Üzerinden bir ay geçen bu deprem hiç kuşkusuz ki herkesi, ama en çok da kadınları, çocukları, engellileri ve yaşlıları etkiledi. İktidarın eşitsizliği besleyen zihniyeti nedeniyle, bakım yükü afet bölgesinde de kadının sırtında. Derin bir acı yaşayan kadınlar, yüreğine taş basıp yemek yapmak, ailedeki çocuğa, yaşlıya, engelliye bakmak, çadıra su taşımak, çamaşır yıkamak gibi işleri de üstlendi. Halen barınma, tuvalet ve banyo sorunu çözülmemiş olan insanlar var. Bu koşulsuzluklar en çok da kadınları zorluyor.

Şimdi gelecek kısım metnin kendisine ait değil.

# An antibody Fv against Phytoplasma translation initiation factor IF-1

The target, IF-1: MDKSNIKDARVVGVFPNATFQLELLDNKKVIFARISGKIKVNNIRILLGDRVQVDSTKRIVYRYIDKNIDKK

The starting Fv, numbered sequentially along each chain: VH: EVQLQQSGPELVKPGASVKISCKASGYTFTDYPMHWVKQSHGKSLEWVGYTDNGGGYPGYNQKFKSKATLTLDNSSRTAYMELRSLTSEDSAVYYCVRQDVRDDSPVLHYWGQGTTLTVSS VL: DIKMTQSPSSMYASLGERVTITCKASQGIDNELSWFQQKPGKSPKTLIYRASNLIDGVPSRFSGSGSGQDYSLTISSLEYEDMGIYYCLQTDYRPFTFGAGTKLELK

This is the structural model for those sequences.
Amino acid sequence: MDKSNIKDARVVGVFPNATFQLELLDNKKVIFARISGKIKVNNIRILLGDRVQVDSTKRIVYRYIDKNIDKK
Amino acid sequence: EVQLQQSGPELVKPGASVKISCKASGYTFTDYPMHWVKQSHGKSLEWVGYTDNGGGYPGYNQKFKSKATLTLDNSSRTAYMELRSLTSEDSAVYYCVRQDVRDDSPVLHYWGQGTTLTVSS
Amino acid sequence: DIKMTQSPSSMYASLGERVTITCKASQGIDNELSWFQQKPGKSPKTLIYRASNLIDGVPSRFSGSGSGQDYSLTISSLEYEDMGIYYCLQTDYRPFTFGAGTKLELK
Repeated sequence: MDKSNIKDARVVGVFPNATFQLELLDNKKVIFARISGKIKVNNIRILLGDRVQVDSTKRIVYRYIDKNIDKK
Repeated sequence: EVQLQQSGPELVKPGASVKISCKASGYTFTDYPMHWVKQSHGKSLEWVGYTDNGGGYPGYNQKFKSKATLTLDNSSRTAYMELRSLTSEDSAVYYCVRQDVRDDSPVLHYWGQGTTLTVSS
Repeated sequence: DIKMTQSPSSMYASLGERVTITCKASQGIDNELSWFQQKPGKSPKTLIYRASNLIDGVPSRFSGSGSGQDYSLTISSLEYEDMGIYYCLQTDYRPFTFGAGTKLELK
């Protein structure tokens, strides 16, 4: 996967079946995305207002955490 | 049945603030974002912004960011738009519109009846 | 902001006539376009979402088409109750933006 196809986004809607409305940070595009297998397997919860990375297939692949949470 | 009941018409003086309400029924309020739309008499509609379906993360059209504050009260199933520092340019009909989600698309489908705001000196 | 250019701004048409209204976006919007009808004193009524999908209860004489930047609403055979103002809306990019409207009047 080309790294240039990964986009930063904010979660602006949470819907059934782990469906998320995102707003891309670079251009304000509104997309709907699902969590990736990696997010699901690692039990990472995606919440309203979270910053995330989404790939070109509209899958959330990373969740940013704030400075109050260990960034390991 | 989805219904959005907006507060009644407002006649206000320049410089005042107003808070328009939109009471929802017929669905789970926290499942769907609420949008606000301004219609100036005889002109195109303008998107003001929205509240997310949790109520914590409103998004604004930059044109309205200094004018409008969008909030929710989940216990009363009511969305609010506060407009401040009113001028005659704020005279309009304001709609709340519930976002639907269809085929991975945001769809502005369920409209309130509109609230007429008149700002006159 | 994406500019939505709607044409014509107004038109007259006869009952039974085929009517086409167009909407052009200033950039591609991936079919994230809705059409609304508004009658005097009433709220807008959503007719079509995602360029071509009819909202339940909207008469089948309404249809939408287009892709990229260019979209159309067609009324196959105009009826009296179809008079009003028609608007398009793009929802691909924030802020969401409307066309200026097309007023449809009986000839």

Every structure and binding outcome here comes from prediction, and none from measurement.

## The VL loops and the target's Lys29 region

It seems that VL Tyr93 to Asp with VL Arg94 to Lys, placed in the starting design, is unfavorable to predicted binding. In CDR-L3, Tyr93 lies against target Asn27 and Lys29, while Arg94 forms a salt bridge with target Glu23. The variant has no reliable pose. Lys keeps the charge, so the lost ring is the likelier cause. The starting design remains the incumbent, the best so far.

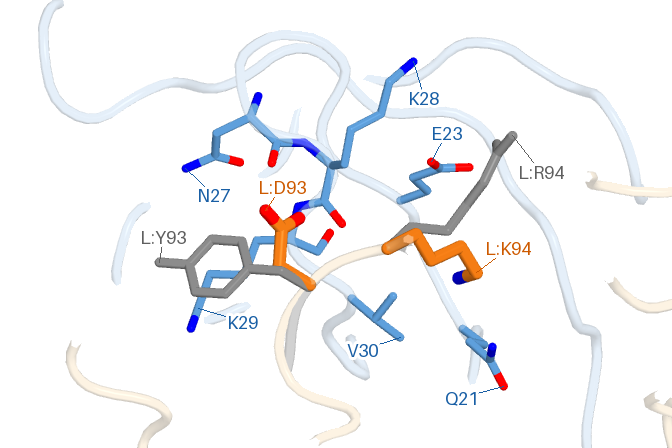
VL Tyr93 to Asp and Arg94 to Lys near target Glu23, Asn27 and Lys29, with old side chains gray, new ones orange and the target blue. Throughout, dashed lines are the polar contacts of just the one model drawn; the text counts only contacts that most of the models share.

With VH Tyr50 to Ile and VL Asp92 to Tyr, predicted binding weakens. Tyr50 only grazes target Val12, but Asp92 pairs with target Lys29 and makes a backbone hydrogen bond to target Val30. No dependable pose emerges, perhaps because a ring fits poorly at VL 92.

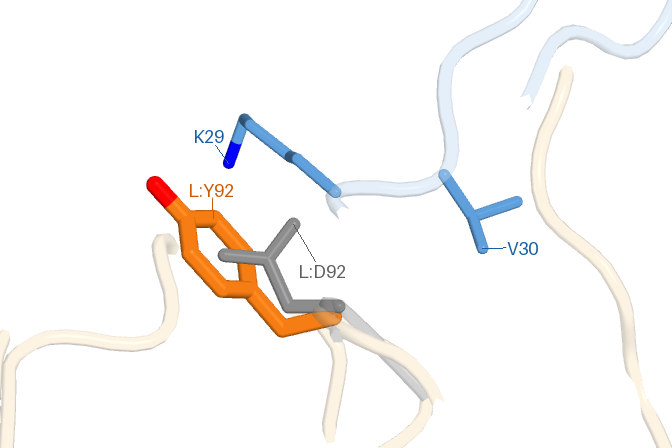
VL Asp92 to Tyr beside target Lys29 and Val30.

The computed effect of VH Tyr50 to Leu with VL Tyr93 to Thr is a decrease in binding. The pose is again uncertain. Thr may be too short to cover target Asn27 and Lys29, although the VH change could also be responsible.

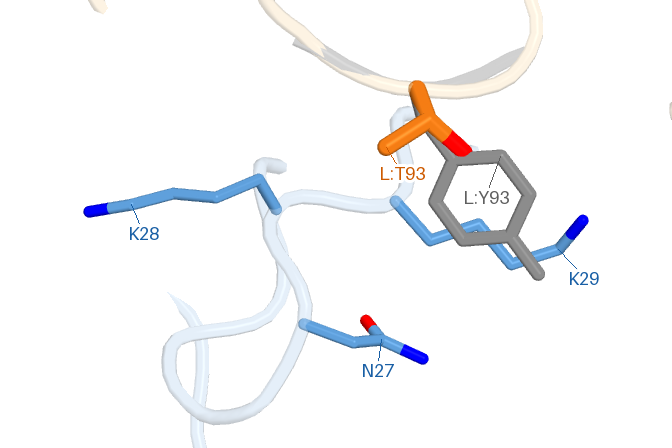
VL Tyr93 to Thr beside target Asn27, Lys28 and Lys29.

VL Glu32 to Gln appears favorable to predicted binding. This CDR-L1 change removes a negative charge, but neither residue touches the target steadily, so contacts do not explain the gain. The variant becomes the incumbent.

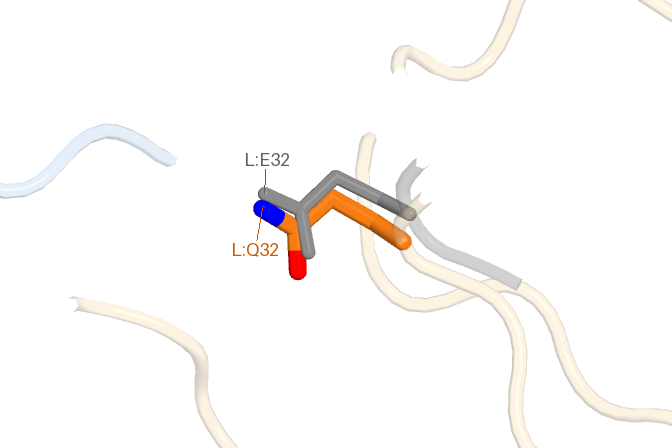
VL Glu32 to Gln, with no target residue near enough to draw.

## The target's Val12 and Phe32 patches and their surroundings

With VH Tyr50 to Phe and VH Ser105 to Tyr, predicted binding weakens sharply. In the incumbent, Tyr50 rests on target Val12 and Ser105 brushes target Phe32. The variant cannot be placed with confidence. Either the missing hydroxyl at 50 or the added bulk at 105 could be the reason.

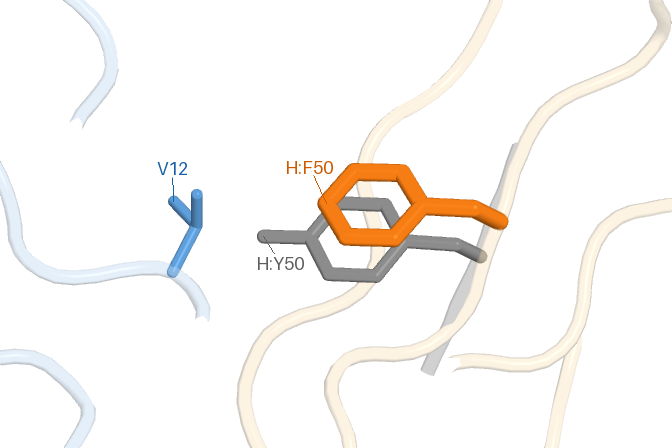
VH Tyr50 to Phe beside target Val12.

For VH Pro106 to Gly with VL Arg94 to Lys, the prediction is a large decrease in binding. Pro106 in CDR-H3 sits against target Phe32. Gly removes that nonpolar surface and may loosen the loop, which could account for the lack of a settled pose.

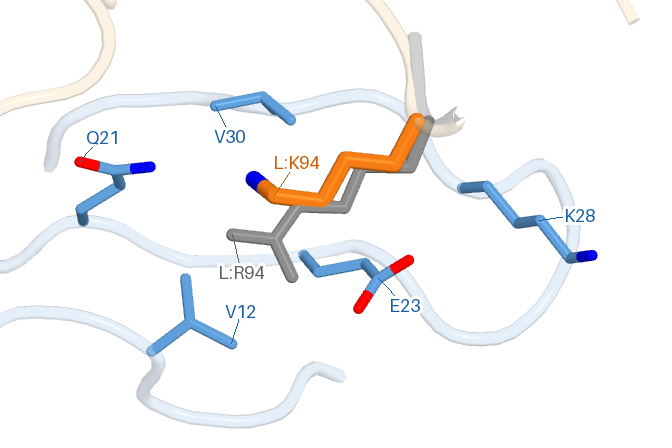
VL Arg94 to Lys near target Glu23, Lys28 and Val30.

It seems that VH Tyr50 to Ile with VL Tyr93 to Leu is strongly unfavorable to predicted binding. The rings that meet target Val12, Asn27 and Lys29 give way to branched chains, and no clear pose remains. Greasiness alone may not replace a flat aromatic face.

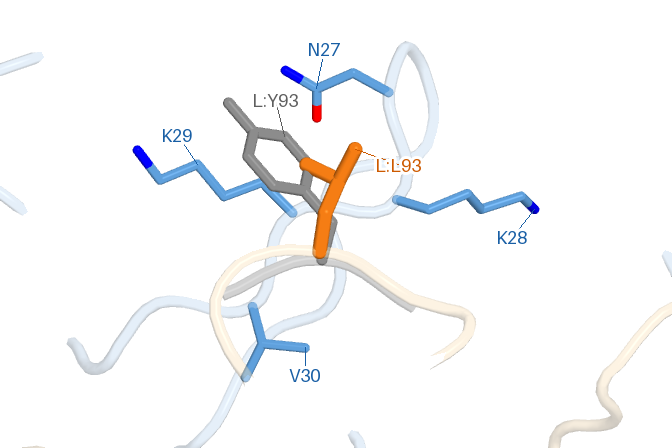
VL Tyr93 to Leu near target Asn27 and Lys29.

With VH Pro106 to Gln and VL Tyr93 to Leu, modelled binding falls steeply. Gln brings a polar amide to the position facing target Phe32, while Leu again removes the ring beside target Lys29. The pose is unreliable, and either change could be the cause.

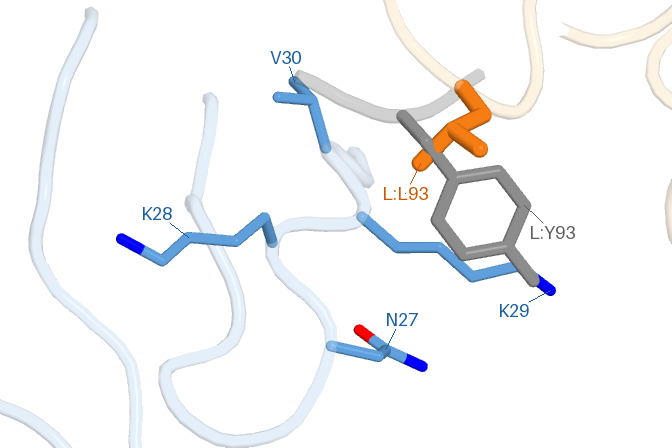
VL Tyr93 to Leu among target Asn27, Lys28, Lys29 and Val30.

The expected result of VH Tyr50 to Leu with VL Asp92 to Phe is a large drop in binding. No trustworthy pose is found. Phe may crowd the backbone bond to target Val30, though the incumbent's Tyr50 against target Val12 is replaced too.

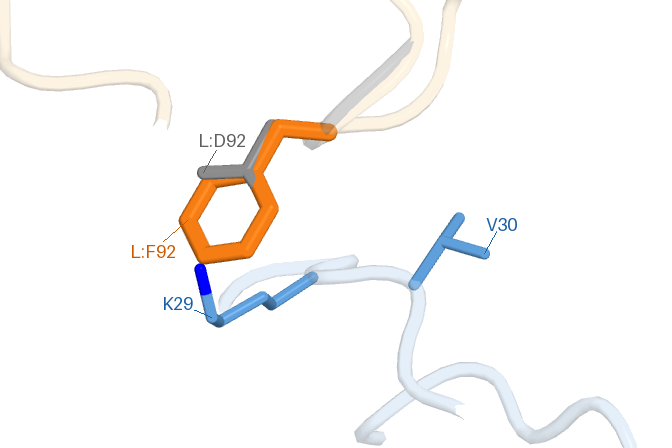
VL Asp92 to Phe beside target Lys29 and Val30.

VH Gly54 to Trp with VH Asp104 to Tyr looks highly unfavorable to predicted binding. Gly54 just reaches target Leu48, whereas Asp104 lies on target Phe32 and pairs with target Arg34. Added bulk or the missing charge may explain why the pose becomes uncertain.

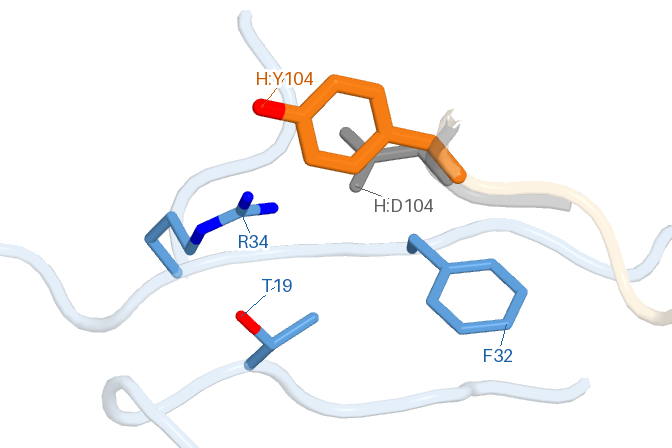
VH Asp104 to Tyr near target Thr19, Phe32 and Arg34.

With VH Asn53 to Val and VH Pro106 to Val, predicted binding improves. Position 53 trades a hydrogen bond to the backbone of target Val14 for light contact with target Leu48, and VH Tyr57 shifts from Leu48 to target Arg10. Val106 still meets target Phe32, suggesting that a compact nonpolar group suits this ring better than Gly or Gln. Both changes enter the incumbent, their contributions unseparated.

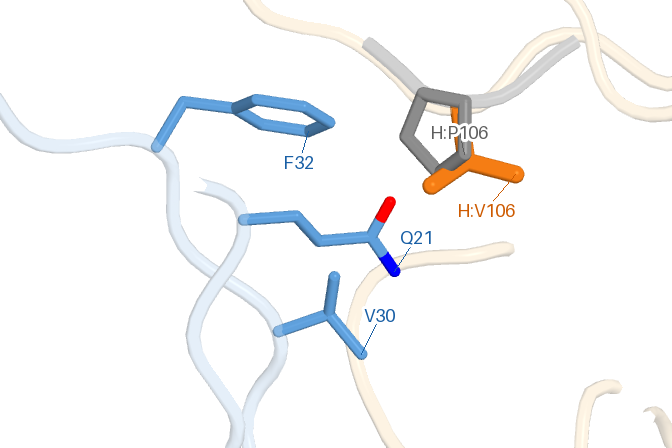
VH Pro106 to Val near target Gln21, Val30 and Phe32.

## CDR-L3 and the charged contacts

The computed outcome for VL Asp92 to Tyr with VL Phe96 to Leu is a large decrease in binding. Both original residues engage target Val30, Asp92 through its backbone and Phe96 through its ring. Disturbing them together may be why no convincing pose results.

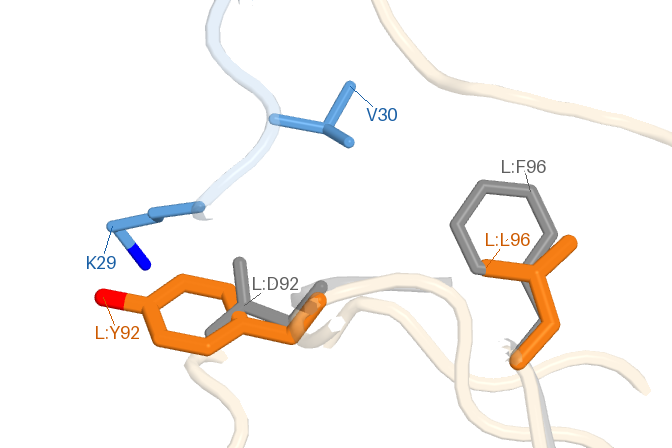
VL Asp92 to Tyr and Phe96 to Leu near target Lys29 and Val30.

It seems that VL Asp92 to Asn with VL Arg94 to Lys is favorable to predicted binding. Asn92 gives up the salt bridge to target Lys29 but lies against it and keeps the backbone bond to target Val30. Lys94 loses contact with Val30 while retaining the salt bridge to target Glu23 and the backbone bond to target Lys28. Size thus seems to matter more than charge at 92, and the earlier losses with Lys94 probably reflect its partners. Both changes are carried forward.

Evsiz kalan yüz binlerce yurttaşımız sırtlarına bütün bu zorlukları yüklenerek farklı illere göç etti. Çocuklar en temel ihtiyaçları olan eğitimden mahrum kaldı. Ülkemizde her üç kadından sadece biri kayıtlı ve tam zamanlı istihdamda yer alıyor. Tablo bu kadar ürkütücü iken, yaşanan deprem binlerce kadını işsizlik kıskacına hapsetti. Depremde kadınlar, kanından, canından, malından olduğu yetmezmiş gibi, bir de işsiz kaldı. Geleceksiz kaldı.
"BİZİM YOLUMUZ BELLİ"
Depremin yaralarını birlikte saracağız. Cumhuriyetimiz, 100. yılında yeniden kimsesizlerin kimsesi olacak. Önümüzde bir seçim var. Millet İttifakı olarak, ülkemizin kurucusu ve kurtarıcısı Gazi Mustafa Kemal Atatürk’ün laik, çağdaş ve demokratik Türkiye anlayışını bu topraklarda yeniden hâkim kılacağız. Bu seçim biz kadınlar için ölümle yaşam arasındaki ince çizgidir. Yaşamımız ya pamuk ipliğine bağlı ya da güvenli olacak. Ya kadını eşya gibi gören zihniyete teslim olacağız ya da eşit yurttaş olarak insan onuruna yakışır şekilde yaşayacağız. Ya emeğimiz gasp edilecek ya da emeğimizin karşılığını aldığımız güvenceli işlerde, güven içinde çalışacağız. Ya afetler karşısında çaresiz kalacağız ya da bilimin ışığında tedbirler alacağız. Ya çocuklarımızı geleceksizliğe mahkûm edileceğiz ya da çocuklarımıza aydınlık yarınlar inşa edeceğiz. Buradan ülkemizin bütün kadınlarına çağrı yapıyoruz: Ayağa kalkın! Gelin! Halil İbrahim sofrasına birlikte oturalım. Bizim yolumuz da yapacaklarımız da belli. Hiçbir çocuğun yatağa aç girmediği, hakkın, hukukun ve adaletin sağlandığı, hepimizin eşit, hepimizin tok, hepimizin güvende, hepimizin özgür olduğu bir düzen kurmak için geliyoruz.8 Mart Dünya Emekçi Kadınlar Günümüz kutlu olsun. Başlıyoruz!."